**** Provided records ****

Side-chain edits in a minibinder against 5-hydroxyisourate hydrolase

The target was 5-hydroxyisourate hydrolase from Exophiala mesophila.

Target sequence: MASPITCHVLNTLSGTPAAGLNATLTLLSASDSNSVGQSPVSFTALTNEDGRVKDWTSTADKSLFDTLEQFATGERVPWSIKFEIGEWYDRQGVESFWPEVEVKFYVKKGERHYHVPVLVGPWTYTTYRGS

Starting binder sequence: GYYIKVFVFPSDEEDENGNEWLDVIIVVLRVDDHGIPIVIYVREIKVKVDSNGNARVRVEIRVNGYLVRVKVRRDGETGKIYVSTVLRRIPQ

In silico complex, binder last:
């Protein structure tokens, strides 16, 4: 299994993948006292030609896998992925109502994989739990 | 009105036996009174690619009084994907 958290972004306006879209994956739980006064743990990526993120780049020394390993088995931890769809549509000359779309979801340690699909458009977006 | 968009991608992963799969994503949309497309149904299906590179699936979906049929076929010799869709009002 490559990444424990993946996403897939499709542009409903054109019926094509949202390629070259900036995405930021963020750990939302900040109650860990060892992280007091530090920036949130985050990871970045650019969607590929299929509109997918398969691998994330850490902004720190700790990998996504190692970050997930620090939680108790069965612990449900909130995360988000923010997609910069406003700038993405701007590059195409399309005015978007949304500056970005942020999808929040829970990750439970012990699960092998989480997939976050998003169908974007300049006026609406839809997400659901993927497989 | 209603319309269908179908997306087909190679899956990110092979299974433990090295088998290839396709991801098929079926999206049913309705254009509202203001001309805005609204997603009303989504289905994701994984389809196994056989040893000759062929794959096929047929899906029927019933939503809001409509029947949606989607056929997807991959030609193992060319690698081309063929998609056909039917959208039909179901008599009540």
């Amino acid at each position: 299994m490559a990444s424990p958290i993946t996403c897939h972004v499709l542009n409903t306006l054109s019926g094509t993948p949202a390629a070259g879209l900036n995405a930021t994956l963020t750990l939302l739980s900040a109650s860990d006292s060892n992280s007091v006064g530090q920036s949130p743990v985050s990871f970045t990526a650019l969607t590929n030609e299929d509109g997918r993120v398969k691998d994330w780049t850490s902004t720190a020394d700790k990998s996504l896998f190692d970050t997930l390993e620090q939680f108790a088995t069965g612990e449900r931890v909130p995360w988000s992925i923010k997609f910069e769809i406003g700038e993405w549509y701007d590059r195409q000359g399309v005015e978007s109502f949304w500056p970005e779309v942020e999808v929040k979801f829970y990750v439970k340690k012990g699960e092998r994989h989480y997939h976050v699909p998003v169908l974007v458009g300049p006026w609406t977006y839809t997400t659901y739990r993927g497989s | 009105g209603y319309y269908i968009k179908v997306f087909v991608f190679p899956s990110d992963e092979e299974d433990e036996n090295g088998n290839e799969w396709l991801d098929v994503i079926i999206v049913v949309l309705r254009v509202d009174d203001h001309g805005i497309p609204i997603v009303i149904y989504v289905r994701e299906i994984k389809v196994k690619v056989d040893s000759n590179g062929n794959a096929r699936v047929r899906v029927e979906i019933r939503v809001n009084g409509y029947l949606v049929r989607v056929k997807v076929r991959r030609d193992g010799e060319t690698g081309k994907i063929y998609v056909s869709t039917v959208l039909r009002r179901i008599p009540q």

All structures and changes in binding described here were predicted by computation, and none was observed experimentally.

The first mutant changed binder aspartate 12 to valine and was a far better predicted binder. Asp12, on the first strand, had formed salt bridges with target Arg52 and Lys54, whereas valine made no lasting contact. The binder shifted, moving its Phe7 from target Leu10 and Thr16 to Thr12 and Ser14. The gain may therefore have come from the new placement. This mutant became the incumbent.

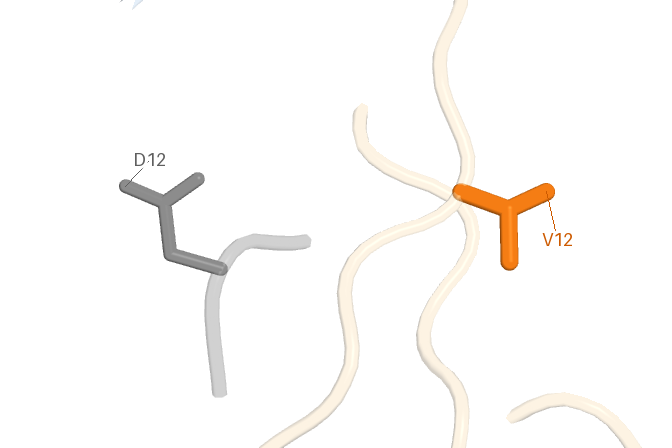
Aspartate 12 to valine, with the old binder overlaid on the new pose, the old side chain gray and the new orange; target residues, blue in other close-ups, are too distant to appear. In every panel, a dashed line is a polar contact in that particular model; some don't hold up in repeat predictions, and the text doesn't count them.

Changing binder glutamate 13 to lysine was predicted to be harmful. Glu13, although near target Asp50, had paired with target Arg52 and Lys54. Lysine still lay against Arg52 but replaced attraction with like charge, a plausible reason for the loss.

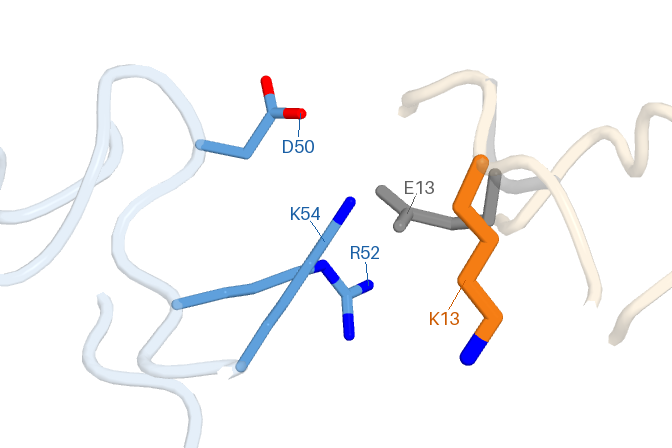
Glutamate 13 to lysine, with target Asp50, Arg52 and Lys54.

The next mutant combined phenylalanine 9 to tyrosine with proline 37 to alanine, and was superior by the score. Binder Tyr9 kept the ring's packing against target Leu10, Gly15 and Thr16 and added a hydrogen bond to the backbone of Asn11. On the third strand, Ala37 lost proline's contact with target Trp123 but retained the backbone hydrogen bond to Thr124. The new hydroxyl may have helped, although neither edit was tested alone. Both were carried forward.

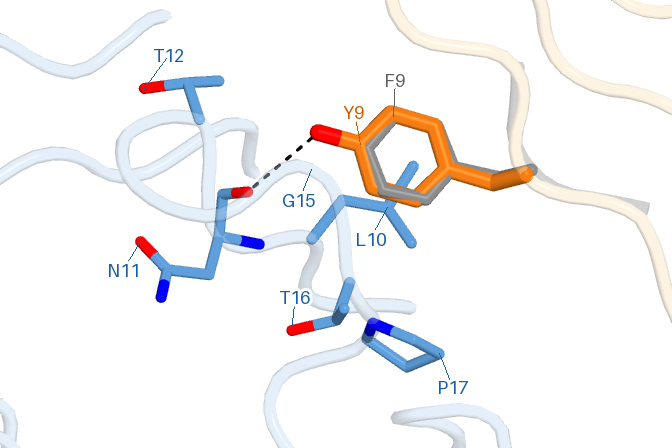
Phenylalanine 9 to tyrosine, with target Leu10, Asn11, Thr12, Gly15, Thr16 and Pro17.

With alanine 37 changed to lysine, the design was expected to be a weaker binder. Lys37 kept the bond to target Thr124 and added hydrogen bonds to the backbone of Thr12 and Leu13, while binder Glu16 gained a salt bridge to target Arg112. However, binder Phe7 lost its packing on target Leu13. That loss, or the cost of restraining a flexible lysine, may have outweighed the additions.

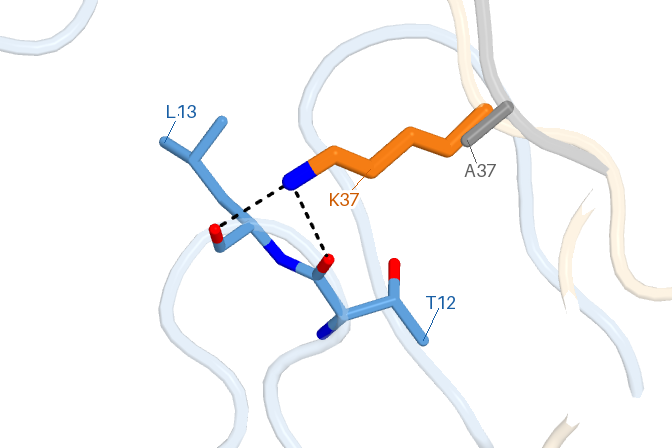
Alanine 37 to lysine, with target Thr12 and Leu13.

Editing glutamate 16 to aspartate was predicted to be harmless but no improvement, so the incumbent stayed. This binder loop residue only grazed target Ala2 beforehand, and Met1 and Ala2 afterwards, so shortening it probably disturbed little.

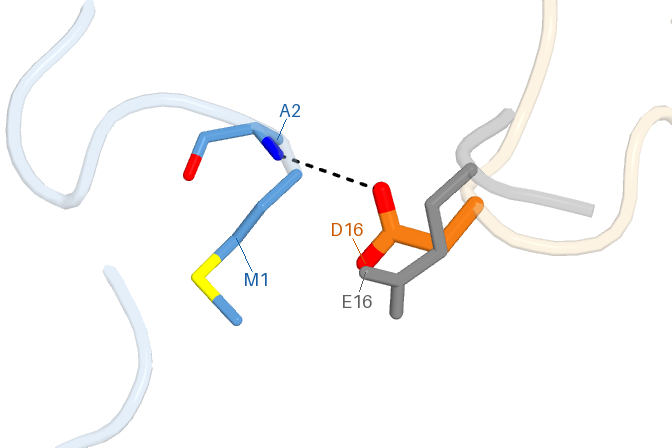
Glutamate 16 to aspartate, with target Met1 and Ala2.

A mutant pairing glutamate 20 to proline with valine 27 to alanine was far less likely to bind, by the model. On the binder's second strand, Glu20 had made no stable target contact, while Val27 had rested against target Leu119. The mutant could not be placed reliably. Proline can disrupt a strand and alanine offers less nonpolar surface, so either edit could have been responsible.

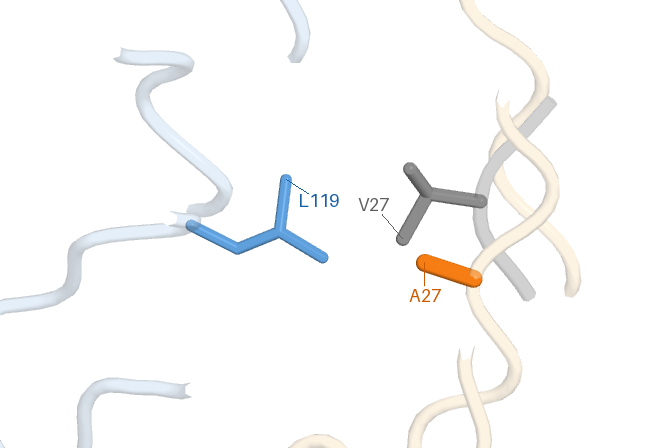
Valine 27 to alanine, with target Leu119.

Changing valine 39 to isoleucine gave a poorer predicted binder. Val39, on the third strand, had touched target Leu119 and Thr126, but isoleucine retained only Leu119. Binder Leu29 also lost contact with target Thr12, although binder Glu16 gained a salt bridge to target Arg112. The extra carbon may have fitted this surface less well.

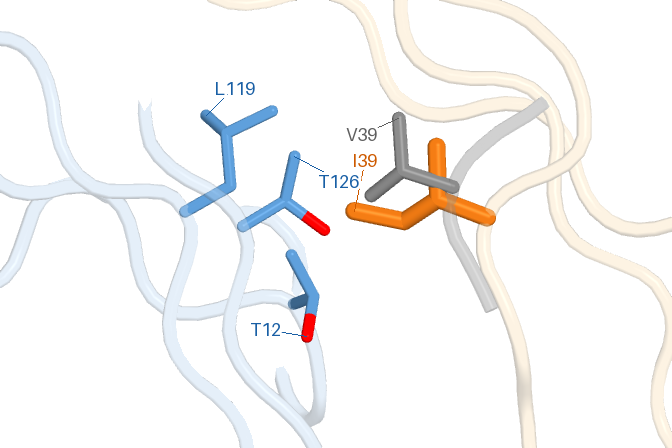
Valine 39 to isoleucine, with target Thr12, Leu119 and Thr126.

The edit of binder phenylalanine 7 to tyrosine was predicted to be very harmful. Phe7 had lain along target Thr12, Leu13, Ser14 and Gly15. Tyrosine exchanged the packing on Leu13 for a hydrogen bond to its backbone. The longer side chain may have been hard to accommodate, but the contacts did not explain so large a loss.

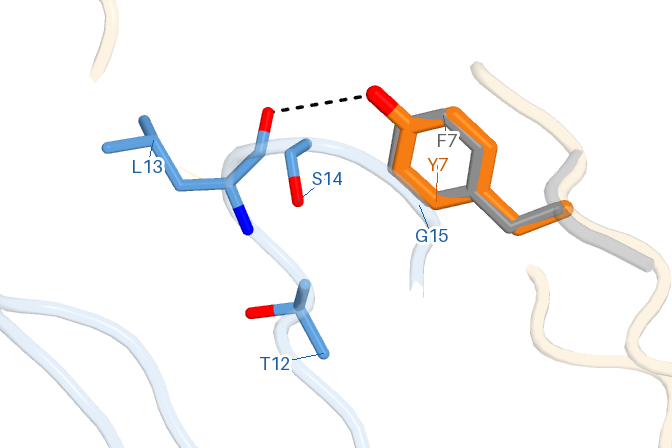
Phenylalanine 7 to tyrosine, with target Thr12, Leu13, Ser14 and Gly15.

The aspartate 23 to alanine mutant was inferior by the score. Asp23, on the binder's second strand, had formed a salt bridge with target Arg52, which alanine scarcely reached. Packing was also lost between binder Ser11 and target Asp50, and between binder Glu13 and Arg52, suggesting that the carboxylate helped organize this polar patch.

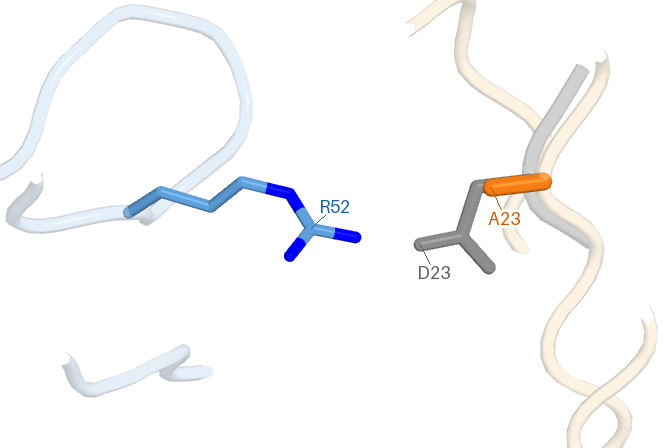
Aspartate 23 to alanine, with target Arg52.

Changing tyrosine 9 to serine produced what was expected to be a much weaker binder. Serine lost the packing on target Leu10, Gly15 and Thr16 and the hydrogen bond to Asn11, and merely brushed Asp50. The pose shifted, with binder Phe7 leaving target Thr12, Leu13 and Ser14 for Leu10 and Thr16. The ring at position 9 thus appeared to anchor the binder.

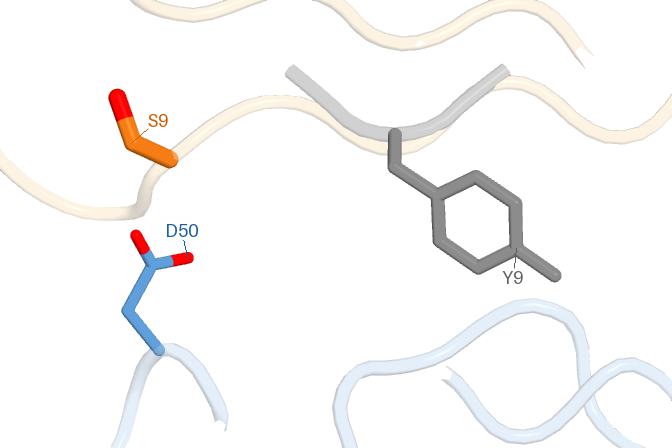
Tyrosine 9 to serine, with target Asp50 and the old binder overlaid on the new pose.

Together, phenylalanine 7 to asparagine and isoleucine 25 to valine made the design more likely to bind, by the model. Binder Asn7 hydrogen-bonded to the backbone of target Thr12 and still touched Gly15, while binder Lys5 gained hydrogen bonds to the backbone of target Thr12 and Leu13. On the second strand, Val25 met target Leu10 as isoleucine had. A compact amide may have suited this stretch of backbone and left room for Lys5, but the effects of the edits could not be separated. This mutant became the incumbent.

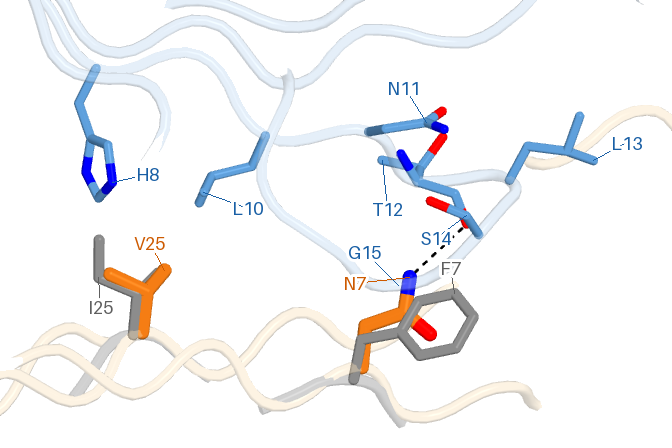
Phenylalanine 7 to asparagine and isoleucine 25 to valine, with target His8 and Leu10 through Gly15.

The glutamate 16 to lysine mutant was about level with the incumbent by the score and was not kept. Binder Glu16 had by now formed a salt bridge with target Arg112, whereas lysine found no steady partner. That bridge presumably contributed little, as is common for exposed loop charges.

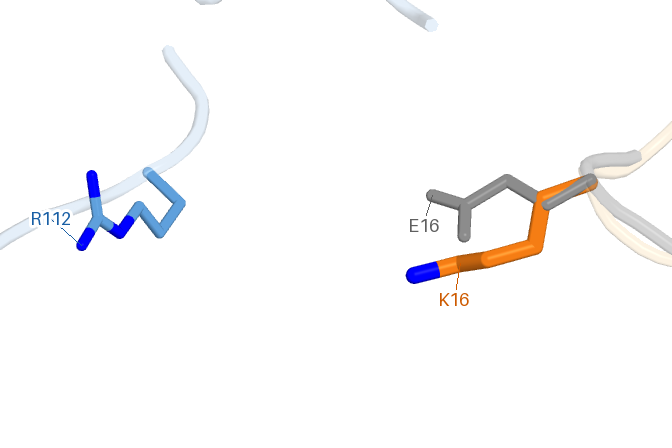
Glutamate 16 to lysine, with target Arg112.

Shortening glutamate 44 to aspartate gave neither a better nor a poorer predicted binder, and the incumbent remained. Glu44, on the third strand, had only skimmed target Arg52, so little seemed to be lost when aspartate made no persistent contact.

****

# What to produce
Give back the lines above exactly, from the one with "Glutamate 16 to lysine, with target Arg112." through the last line.

# Reply to the task
Glutamate 16 to lysine, with target Arg112.

Shortening glutamate 44 to aspartate gave neither a better nor a poorer predicted binder, and the incumbent remained. Glu44, on the third strand, had only skimmed target Arg52, so little seemed to be lost when aspartate made no persistent contact.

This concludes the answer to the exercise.